Keywords: Alzheimer’s disease; amyloid-related imaging abnormalities; anti-amyloid monoclonal antibodies; cerebral amyloid angiopathy; disease-modifying therapies.

Figure 1

Main characteristics of ARIA. Figure reproduced with permission from Barakos et al. and Cogswell et al. ARIA are MRI signal abnormalities that present as oedema/effusion (ARIA-E) or microhaemorrhage/superficial siderosis (ARIA-H). ARIA-E refers to the leakage of proteinaceous fluid while ARIA-H refers to leakage of small amounts of iron-containing blood products.
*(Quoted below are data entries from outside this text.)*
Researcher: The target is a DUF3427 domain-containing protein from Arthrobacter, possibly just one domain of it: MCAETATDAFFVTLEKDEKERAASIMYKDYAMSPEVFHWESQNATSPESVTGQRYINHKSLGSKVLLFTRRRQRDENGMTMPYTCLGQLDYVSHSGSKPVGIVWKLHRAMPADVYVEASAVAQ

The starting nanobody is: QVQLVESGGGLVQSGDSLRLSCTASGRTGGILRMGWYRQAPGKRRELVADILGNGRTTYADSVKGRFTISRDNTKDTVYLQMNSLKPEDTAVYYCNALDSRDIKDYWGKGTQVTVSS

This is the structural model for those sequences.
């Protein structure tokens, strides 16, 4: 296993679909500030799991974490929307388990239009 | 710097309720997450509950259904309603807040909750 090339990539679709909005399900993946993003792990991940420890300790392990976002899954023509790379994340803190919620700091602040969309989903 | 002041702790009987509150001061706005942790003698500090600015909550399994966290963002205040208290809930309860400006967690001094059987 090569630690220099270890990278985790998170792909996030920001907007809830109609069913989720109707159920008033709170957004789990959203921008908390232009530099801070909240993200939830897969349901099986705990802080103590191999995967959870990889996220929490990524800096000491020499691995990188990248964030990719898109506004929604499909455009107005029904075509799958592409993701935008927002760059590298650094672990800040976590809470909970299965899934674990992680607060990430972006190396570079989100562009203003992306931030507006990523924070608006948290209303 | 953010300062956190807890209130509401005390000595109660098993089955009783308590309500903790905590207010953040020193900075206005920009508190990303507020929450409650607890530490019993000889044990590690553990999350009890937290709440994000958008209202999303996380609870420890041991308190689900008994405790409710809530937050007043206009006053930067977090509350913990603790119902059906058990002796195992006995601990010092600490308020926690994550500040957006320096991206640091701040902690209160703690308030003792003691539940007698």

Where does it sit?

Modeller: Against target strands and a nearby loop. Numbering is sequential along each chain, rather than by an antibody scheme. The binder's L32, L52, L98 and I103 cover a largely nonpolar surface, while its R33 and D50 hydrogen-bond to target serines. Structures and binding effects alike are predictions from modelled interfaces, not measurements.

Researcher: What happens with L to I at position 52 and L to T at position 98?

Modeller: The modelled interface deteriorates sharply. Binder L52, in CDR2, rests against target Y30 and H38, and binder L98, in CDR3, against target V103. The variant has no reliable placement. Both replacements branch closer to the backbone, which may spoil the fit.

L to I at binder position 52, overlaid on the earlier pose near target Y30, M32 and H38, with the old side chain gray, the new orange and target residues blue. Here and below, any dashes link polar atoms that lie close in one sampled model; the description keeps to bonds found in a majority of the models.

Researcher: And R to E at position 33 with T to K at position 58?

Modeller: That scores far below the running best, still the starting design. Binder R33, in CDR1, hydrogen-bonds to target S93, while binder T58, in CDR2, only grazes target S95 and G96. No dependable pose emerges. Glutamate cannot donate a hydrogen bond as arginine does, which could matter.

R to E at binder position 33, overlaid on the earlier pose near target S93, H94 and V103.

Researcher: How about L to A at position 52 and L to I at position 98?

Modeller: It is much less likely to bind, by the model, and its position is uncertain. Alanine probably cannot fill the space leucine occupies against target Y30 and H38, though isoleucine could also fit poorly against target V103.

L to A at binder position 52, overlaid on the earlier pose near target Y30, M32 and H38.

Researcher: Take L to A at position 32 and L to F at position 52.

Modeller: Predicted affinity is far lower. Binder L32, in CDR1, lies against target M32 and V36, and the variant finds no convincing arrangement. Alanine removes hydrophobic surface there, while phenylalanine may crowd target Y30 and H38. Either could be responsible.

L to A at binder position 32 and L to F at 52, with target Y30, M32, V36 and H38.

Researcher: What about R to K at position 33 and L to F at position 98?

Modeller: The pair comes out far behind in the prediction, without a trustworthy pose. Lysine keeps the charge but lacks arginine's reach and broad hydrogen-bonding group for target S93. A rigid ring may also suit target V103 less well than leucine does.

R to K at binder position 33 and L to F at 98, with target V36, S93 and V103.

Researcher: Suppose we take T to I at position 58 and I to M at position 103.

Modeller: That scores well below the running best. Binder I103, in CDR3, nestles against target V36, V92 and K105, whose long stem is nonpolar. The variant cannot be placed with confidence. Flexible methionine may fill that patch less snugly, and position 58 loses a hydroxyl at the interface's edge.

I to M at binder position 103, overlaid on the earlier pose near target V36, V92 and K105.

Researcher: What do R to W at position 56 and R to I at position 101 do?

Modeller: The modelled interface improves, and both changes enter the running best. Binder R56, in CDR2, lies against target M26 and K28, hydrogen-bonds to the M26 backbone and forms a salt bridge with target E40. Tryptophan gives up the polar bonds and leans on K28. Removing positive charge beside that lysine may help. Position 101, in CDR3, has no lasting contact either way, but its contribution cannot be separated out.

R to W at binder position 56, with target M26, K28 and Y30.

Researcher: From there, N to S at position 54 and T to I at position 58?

Three main risk factors across both ARIA classes include exposure to anti-Aβ antibody treatment, presence of pretreatment microhaemorrhages, and APOE-ε4 carrier status. Biomarkers (i.e. CSF, PET) as potential predictors of future ARIA require further investigation. Aβ = amyloid-β; FLAIR = fluid-attenuated inversion recovery; GRE = gradient recalled echo.

Figure 2

Proposed pathophysiological mechanisms for ARIA. ARIA may occur due to the pathological deposition of amyloid in cerebral blood vessel walls (also known as cerebral amyloid angiopathy, CAA) or upon introduction of monoclonal antibodies that remove Aβ plaque.^,, The loss of vascular integrity and impaired clearance often leads to an immune response (inflammation) in the vessel wall. Such effects transiently weaken the vessels leading to leakage of proteinaceous fluid and blood, resulting in ARIA-E or ARIA-H, respectively. Some evidence suggests that with repeated immunization, the risk of extravasation tends to decrease, subsequently decreasing the risk of ARIA.^,, sAβ = soluble amyloid-β.

Figure 3

MRI protocols for detection of ARIA in an anti-amyloid therapy clinical trial. Owing to the limited availability of higher field units in certain centres, the use of 1.5 T scanners is suggested as a minimum standard despite the greater sensitivity often found with high-field strength scanners. The implementation of more sensitive MRI measures e.g. susceptibility weighting imaging (SWI) to detect ARIA-H should be balanced against the clinical importance of such findings. While a brain MRI obtained within the past year may be acceptable if there have been no clinical changes since the scan was performed, it is preferable to obtain a brain MRI when initiating treatment or within 3–4 months of beginning treatment. GRE = gradient recalled echo; TE = echo time.